MATERIAL SHOWN: Begin
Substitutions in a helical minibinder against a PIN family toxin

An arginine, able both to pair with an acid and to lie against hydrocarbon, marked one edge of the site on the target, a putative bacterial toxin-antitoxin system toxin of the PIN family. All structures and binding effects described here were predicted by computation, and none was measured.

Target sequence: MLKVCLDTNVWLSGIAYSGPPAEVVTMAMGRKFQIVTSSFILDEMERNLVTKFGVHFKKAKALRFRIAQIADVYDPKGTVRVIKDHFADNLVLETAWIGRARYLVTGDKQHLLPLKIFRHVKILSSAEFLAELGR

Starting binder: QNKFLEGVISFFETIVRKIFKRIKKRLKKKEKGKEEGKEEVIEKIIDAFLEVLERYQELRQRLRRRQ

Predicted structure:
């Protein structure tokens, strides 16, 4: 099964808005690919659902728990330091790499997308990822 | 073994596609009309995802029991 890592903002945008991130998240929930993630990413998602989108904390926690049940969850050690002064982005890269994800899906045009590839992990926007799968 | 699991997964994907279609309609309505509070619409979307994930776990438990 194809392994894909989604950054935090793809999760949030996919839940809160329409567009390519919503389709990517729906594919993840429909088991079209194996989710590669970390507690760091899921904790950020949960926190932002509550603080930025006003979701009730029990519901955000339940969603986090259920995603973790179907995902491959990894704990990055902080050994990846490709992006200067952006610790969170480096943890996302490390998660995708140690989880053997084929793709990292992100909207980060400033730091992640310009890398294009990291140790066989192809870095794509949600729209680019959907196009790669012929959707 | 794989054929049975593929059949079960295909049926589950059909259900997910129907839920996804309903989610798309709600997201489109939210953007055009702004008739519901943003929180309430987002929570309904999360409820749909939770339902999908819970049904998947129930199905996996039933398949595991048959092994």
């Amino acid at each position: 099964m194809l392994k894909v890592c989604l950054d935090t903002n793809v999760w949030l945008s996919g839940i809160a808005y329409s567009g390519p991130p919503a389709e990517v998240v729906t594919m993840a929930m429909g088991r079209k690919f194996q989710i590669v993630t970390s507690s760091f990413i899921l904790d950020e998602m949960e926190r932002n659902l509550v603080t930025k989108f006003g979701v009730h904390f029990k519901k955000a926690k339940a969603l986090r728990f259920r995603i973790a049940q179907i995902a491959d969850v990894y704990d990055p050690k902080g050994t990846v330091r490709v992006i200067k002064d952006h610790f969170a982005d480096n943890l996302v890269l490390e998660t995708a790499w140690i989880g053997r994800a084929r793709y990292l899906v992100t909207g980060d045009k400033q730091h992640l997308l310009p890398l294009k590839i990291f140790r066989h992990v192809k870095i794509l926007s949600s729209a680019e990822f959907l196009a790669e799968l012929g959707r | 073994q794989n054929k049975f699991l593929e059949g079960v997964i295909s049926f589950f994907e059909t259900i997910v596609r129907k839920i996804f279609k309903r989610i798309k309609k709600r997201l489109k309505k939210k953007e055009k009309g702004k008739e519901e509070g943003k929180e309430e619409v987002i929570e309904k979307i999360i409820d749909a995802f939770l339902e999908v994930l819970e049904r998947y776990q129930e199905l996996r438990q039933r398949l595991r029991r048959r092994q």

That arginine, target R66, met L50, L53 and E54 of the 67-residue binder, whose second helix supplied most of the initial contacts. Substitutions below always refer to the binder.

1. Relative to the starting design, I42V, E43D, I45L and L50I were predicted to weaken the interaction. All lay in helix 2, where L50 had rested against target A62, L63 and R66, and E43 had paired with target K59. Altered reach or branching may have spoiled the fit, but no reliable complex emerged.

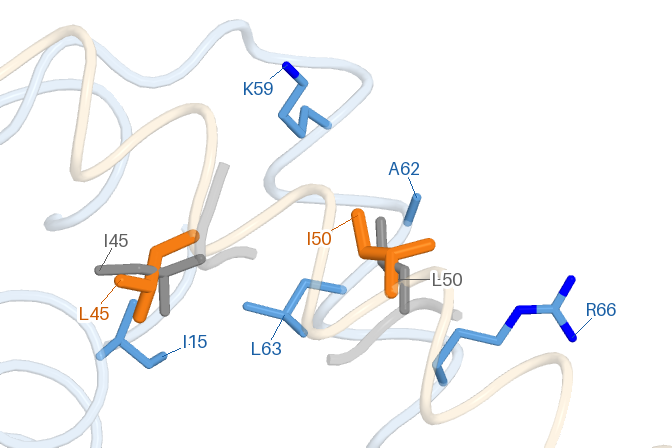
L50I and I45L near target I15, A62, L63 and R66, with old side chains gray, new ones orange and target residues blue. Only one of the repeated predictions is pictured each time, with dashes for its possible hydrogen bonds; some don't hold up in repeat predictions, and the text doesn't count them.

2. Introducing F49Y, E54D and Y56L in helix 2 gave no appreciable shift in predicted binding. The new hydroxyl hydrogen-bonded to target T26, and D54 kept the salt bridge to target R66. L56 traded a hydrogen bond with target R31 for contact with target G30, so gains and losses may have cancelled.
MATERIAL SHOWN: End
• _TASK INSTRUCTIONS_
Scan the data above and state how many of its lines contain the string "against", with no other content.

• _EXERCISE RESPONSE_
3